The trouble with this sort of drivel is not simply that it's insensitive and insulting to the victim and, indeed to all women -- it is -- the problem is that under the guise of advising women about ways they can keep themselves safe, Schaefer Riley promotes dangerous misperceptions about the nature of rape in American culture. While there's certainly something to be said for women (and men) to thoughtfully evaluate the social choices we make with an eye to personal and public safety, staying sober and staying home will never inoculate women against sexual violence.
But keeping women safe wasn't Schafer Riley's real goal -- nor were St. Guillen and the woman at the center of the Duke U. firestorm her ultimate targets. In a typical rhetorical argument often offered by conservatives who lobby against feminist anti-violence efforts, the WSJ's opinion writer claimed that feminists have created a culture of female irresponsibility by telling female college students that:
"… if a woman is forced against her will to have sex, it is 'not her fault,' and that women always have the right to 'control their own bodies.' Nothing could be truer.
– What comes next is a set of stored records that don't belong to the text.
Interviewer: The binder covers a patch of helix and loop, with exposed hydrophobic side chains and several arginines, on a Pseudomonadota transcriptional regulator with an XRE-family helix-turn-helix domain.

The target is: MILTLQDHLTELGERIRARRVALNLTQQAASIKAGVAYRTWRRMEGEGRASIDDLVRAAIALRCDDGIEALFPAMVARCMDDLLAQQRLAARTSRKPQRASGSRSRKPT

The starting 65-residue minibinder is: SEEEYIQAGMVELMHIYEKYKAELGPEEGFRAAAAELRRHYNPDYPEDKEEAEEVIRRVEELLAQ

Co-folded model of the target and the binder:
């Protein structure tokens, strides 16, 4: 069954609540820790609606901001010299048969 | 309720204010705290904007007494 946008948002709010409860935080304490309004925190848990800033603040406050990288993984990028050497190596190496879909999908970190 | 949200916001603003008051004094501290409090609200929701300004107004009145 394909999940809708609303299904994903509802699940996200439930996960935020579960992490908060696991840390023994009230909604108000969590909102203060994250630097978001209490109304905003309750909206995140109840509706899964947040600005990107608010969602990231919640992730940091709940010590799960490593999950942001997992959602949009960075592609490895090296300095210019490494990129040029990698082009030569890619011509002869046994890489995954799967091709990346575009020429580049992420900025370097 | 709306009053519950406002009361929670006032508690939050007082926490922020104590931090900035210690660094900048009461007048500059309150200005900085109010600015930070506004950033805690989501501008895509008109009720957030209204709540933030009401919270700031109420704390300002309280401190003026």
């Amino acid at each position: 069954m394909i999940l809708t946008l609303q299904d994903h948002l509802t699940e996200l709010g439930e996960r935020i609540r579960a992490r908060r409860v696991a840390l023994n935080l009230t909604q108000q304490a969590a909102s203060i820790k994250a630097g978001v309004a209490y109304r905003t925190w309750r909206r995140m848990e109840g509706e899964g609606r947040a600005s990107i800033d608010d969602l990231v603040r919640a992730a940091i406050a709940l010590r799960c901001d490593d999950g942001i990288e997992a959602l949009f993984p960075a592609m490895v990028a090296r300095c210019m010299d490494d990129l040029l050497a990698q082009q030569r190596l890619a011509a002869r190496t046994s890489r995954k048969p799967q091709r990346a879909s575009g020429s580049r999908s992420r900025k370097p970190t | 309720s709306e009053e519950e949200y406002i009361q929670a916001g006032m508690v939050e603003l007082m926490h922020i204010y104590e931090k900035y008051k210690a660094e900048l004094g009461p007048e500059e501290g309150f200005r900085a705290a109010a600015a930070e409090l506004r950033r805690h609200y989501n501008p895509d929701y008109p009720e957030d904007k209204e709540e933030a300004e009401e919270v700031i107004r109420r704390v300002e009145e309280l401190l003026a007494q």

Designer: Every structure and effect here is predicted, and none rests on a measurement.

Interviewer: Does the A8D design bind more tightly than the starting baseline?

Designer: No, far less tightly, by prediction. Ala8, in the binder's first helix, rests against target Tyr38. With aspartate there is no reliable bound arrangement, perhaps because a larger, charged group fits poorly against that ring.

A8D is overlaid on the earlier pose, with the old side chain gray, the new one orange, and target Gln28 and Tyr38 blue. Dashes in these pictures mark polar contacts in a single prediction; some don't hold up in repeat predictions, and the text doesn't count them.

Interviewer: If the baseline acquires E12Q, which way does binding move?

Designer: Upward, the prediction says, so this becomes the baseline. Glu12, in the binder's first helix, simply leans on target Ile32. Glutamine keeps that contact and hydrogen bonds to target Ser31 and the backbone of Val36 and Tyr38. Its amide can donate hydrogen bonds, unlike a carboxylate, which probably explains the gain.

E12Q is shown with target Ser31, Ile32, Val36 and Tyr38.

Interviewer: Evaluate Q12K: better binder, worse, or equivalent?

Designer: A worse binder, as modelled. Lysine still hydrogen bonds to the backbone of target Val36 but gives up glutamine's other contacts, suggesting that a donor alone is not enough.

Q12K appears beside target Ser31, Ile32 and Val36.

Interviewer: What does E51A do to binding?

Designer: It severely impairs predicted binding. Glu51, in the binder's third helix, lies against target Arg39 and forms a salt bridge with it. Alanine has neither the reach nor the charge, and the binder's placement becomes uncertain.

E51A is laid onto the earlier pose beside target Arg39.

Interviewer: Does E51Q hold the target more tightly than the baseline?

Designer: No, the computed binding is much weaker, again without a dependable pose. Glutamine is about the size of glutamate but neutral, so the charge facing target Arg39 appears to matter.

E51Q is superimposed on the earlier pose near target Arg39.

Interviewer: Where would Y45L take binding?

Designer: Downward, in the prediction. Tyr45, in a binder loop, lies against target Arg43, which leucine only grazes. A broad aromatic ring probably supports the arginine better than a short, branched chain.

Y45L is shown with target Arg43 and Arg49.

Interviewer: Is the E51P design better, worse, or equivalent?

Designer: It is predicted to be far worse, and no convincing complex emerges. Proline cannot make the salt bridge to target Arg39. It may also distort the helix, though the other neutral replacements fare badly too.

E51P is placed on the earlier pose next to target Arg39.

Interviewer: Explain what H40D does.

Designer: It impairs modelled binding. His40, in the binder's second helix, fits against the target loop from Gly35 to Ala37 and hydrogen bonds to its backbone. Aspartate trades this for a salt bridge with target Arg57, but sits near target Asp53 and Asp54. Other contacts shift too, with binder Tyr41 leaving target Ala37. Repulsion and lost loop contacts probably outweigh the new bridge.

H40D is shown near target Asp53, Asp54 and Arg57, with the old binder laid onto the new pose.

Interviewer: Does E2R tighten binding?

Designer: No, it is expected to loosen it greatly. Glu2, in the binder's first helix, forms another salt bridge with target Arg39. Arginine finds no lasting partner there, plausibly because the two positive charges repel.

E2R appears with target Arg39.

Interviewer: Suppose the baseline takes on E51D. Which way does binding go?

But the administrators who utter these sentiments and the feminists who inspire them rarely note which situations are conducive to keeping that control and which threaten it. They rarely discuss what to do to reduce the likelihood of a rape. Short of reeducating men, that is."
If the author really believed that it is "not her fault" if a woman is sexually assaulted, it's likely she would have devoted more column inches to discussing men's responsibility to educate other men about not abusing women -- as Jackson Katz does in the newly released book "The Macho Paradox: Why Some Men Hurt Women and How All Men Can Help" -- and fewer to bashing rape and murder victims as too stupid to prevent the attacks against them. But ideological arguments aside, it is simply not true that campus feminist education and advocacy programs fail to include discussions about safety issues.